如今,他一根一根的将那双缠在他胳膊,绕在他心间的手扒拉开去,在手腕上拉出一条条红痕,在心里划出一道道看不见的口子。
他不再看唐乐,背对着他躺下了。他如今,一无所有,而唐乐前途一片光明。
他有什么资格要他拉扯着他一起往前走。还有刘琴,他怎么能拖累她呢。她对自己没有责任。

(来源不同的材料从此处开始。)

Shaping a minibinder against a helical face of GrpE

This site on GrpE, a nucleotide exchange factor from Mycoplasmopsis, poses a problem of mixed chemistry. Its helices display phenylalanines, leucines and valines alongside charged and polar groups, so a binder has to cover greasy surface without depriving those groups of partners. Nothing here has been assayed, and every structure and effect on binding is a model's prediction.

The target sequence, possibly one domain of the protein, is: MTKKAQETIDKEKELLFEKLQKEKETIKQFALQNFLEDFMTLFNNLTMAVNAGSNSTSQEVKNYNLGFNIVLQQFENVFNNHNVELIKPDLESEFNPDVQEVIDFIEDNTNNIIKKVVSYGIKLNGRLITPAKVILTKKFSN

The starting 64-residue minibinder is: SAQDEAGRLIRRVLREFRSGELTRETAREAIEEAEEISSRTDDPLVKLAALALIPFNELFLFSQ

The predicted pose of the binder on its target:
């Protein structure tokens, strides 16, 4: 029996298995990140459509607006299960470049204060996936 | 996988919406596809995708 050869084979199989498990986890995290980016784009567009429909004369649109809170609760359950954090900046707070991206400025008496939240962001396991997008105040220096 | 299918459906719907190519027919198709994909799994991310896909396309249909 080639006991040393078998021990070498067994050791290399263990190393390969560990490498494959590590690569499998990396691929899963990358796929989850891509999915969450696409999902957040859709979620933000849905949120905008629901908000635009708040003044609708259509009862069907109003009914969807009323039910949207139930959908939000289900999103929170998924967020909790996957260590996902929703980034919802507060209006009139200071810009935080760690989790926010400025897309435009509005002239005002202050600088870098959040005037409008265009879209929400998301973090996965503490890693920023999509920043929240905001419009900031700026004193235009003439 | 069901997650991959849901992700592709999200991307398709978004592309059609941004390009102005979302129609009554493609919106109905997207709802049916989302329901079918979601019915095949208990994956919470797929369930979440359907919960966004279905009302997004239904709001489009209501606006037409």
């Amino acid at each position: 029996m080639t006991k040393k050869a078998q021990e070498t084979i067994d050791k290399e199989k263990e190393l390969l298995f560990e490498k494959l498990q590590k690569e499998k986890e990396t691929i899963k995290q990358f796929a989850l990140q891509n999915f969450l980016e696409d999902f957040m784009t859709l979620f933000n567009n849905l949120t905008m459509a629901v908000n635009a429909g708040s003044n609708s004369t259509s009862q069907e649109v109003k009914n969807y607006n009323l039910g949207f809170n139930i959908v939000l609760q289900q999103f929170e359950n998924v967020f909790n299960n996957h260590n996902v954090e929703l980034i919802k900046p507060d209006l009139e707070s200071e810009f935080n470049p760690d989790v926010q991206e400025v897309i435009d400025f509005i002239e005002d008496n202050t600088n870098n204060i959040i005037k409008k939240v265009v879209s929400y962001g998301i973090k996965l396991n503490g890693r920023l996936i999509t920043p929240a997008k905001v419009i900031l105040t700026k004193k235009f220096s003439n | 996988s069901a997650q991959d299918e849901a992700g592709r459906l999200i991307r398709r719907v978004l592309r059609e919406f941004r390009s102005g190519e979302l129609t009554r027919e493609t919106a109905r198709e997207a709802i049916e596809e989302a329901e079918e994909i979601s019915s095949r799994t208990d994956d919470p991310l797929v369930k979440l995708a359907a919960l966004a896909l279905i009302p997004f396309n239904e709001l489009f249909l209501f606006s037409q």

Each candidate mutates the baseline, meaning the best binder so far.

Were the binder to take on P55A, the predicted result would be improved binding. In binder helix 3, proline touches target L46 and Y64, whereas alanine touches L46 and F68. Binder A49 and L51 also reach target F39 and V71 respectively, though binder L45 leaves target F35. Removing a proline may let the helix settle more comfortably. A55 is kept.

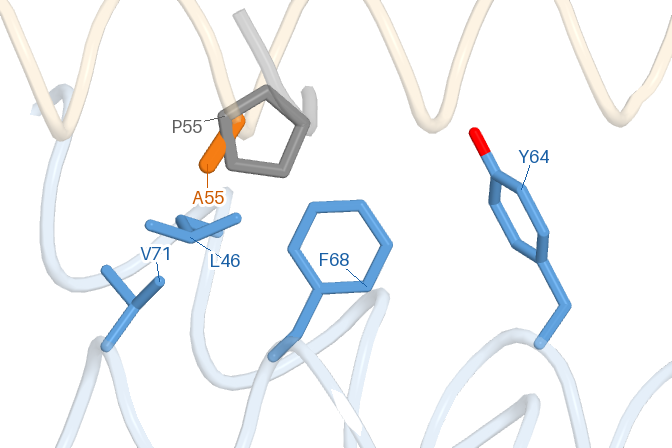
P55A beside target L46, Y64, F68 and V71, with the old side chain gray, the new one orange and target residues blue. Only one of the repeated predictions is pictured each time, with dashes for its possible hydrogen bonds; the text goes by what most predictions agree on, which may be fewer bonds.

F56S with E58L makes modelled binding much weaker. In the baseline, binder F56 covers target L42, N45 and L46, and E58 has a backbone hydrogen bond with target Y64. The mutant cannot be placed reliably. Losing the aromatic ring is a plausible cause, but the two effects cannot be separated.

“栗,策……”唐乐看着自己的手,手指上残留着栗策手掌的温度,那双手大而宽厚,给过他多少无穷的力量和温暖,如今就让他觉得有多寒凉。
栗策,你说过你不认命的。你忘了吗?
那晚之后,唐乐没有说过要栗策再留下来的话,可是人却是不怎么爱笑了。
刚刚失去一个亲人的家庭,孩子们有些忧愁和伤感都特别的正常。
唐乐的反应,刘琴并没有怎么放在心上,她自己现在情绪都不稳定,几乎都是住在宿舍,不怎么回这个家。
如何有功夫去观察孩子。除了叮嘱唐乐好好复习,就是玩命的工作,还有联系国外的事情。
“小策,愿意跟阿姨和唐乐一起去英国吗?”刘琴在所有事情都差不多安排好的时候,问了栗策。
“阿姨,我不去。”栗策站在那里,他看起来又成熟了一些,“等唐乐高考后,我回乡下。”
刘琴不理解,“小策,你想好了吗?乡下的教育资源和这里,和英国,是不一样的。”
“我知道。”栗策点头,“阿姨,谢谢你。”
“小策……”刘琴伸手扒拉了一下栗策额前的碎发,“小策,你舍得,乐乐吗?”
这是一句带着试探的询问,栗策抬眼看着刘琴,敏感如他,几乎是一瞬间就知道了刘琴是在问什么。“没有什么是舍不得的。”
刘琴看着栗策,叹了口气,“小策,阿姨也是过来人。有时候,在某些年纪,我们可能并不知道自己真正想要的是什么。你和乐乐都还太小,等你们长大了……”
“我知道了阿姨。”栗策看着刘琴,勾着唇角笑了笑,“您放心。”
刘琴没有再说下去,她不是那种特别尖酸刻薄的家长,她思想也不是不开明,毕竟在国外待了那么多年,什么没有见过。
她不过只是想让孩子们好,不想让他们走弯路。不想两个孩子中的任何一个受到伤害。